--- Data under study Enclosed Below ---
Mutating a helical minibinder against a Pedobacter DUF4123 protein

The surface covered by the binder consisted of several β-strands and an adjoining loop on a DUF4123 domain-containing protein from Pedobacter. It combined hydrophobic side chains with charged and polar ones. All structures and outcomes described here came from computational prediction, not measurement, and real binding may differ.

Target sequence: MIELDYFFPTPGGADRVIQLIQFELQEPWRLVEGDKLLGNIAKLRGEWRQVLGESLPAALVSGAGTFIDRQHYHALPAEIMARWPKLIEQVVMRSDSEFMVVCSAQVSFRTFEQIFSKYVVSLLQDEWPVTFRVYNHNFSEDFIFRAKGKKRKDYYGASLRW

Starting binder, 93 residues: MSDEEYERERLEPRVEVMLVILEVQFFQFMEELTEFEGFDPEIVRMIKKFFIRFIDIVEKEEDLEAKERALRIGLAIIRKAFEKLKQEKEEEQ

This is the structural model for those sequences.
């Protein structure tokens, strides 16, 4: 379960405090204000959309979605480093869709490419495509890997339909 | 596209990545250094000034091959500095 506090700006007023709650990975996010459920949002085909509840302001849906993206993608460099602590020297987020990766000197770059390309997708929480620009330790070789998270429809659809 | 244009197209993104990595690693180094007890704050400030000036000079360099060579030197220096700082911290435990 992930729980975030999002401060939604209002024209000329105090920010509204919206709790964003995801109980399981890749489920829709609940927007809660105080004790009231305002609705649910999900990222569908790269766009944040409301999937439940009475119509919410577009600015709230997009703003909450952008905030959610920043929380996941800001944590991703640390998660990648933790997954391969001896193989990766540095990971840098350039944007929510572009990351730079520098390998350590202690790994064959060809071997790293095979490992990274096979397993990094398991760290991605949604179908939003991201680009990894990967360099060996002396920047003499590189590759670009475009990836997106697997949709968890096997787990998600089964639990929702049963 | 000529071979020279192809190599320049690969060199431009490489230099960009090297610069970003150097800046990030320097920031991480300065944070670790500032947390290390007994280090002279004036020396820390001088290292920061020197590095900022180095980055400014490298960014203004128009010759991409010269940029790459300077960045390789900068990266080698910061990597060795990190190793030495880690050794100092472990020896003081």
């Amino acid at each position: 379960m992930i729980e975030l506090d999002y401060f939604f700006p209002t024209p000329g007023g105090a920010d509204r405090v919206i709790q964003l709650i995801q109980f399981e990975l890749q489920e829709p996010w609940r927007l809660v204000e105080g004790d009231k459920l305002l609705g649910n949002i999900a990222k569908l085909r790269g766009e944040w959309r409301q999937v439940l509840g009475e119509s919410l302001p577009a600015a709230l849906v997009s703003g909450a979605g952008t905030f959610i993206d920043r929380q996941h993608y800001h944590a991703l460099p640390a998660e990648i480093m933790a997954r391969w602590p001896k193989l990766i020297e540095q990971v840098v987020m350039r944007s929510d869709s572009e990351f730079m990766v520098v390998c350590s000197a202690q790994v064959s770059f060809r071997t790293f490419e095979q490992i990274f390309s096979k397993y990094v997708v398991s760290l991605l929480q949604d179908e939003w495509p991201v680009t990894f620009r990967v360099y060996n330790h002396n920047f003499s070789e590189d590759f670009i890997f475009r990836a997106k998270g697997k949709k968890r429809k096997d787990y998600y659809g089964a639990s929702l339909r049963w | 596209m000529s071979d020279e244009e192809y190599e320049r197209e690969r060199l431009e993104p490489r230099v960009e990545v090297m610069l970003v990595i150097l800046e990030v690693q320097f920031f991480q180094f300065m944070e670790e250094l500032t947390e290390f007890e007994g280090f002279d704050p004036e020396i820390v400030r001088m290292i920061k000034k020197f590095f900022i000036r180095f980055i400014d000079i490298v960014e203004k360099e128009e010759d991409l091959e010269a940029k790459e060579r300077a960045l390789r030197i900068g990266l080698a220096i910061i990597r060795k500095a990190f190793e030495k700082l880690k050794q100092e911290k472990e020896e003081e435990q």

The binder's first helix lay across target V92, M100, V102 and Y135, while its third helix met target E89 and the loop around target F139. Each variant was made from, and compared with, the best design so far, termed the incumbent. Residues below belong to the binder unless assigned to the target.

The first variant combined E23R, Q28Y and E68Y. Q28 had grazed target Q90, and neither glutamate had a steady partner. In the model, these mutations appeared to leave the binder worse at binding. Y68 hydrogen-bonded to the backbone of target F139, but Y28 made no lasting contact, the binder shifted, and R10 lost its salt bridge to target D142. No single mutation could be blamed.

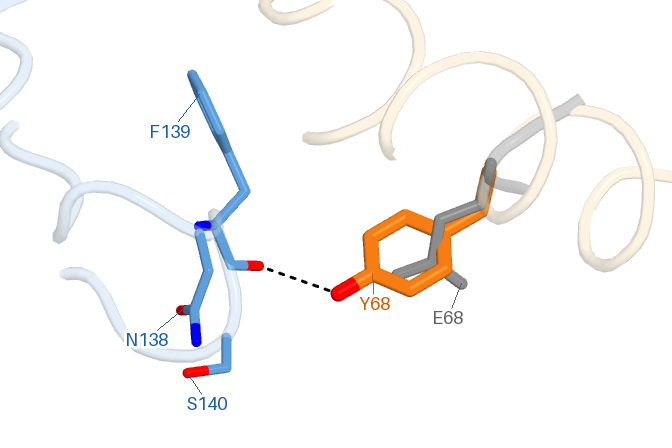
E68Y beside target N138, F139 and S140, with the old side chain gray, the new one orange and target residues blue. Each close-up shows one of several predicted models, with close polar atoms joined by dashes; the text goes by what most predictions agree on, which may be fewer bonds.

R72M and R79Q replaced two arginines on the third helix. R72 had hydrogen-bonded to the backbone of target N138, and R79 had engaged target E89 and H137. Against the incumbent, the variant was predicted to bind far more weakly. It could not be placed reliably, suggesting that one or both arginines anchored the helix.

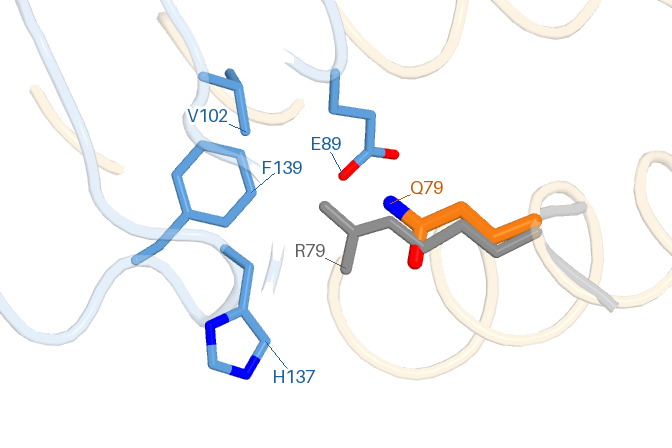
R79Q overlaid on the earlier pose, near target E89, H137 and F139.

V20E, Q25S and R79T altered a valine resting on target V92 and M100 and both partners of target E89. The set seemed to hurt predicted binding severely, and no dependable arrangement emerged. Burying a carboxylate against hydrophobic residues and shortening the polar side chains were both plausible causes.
--- End of Enclosed Data under study ---
• **Work required**:
Could you copy every line from the records that mentions the word "chains"?

• **Response to this exercise**:
The surface covered by the binder consisted of several β-strands and an adjoining loop on a DUF4123 domain-containing protein from Pedobacter. It combined hydrophobic side chains with charged and polar ones. All structures and outcomes described here came from computational prediction, not measurement, and real binding may differ.
V20E, Q25S and R79T altered a valine resting on target V92 and M100 and both partners of target E89. The set seemed to hurt predicted binding severely, and no dependable arrangement emerged. Burying a carboxylate against hydrophobic residues and shortening the polar side chains were both plausible causes.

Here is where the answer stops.